乳ガンと診断されたアジア系女性の半数はPTSDに

(2013年3月) "Journal of the National Cancer Institute" に掲載されたコロンビア大学などの研究で、乳ガンと診断された女性の23%が PTSD(心的外傷後ストレス障害)になるという結果になりました。

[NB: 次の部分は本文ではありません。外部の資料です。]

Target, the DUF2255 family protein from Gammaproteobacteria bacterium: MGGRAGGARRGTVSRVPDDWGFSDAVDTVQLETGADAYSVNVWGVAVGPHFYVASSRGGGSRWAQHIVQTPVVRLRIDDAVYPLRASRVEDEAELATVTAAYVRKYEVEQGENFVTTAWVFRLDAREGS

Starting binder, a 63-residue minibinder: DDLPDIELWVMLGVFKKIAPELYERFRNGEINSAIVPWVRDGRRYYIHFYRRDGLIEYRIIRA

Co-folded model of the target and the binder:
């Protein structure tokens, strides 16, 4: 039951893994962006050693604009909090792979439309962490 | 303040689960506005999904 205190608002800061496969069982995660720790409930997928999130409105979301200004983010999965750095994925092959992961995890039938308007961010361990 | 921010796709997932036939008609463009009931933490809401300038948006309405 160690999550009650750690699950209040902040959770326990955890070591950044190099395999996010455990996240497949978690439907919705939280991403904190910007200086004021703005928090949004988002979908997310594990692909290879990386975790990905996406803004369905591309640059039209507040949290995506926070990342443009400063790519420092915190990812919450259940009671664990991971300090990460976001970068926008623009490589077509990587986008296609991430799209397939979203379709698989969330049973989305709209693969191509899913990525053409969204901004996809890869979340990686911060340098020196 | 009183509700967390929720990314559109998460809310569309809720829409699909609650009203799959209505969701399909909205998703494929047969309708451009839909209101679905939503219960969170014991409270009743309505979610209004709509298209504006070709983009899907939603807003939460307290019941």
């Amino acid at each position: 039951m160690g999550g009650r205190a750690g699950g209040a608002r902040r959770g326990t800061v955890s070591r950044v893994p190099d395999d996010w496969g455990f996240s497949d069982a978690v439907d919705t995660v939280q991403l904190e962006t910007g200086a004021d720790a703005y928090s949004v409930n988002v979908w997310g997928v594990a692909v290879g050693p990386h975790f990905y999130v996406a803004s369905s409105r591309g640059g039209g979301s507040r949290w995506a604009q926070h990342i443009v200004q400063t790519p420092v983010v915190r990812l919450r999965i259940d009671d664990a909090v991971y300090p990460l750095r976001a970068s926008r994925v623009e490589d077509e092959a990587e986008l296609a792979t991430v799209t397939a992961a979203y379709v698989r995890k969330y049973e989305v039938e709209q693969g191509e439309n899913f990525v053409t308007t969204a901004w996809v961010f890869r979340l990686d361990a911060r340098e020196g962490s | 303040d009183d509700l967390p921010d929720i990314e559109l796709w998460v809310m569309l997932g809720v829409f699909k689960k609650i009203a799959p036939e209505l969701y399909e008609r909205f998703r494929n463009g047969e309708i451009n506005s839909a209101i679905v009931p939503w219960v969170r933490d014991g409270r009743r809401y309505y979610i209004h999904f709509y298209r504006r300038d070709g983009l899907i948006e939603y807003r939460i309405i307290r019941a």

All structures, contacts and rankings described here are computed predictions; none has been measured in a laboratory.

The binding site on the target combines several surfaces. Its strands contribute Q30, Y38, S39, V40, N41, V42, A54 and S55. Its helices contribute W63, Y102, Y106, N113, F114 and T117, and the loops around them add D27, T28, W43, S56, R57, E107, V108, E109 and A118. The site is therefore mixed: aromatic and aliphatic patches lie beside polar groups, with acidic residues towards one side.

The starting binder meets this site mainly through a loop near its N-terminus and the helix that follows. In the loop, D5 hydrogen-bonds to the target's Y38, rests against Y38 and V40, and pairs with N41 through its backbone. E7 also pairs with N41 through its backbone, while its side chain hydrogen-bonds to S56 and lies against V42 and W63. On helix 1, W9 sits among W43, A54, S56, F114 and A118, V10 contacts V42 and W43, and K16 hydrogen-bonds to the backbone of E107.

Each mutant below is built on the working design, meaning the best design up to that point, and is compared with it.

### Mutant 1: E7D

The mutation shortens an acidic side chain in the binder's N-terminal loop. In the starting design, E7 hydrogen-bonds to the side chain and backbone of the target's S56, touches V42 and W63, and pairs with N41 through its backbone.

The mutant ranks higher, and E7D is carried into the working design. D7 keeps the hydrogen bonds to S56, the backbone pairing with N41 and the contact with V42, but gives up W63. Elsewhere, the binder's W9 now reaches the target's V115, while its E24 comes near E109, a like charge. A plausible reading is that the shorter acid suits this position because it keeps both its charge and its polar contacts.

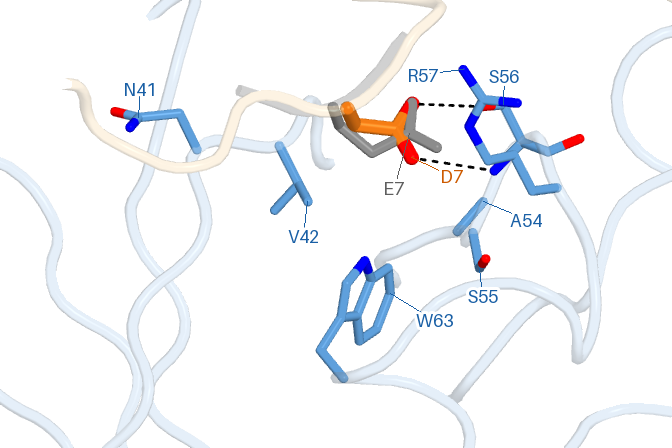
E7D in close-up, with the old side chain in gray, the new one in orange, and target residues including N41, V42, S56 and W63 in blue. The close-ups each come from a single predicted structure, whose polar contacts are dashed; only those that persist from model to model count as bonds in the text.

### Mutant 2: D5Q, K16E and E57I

乳ガンをきっかけとしてPTSDになる人は、50歳未満の女性とアフリカ系およびアジア系の女性で特に多く見られました。

研究の方法

乳ガンと診断された女性 1,139人に対して、電話による面談を三回(乳ガンの診断から2~3ヶ月以内、四ヵ月後、および半年後)実施しました。 これらの女性たちの年齢は20歳以上で、乳ガンの進行度はステージI~IIIでした。

結果
1,139人のうち1/4近く(アジア系とアフリカ系では50%を超える)が、乳ガンと診断されてから三ヶ月以内の時点で PTSD の基準を満たしていましたが、さらに三ヵ月が経つと、PTSD の人は減っていました。 主な結果は次の通りです:
  • 診断から2~3ヶ月後の時点でPTSDだったのは23%
  • 診断から4ヶ月後の時点でPTSDだったのは16.5%
  • 診断から半年後の時点でPTSDだったのは12.6%
  • 二回の面談の両方でPTSDだったのは12.1%
  • 診断から2~3ヶ月後の時点でPTSDでなかったのに、4ヵ月後の時点でPTSDだったのは6.6%

過去にオハイオ州立大学が行った研究では、不安障害や気分障害の病歴のある女性が乳ガンと診断された後にPTSDになりやすいという結果になっています。

乳ガン以外のガンによってもPTSDなることがあると考えられており、前立腺ガンとリンパ腫の患者では実際にPTSDが確認されています。 スイスの研究によると、乳児や幼児でさえもガンと診断された後やガンの治療をいよいよ受けるとなったときにPTSDになります。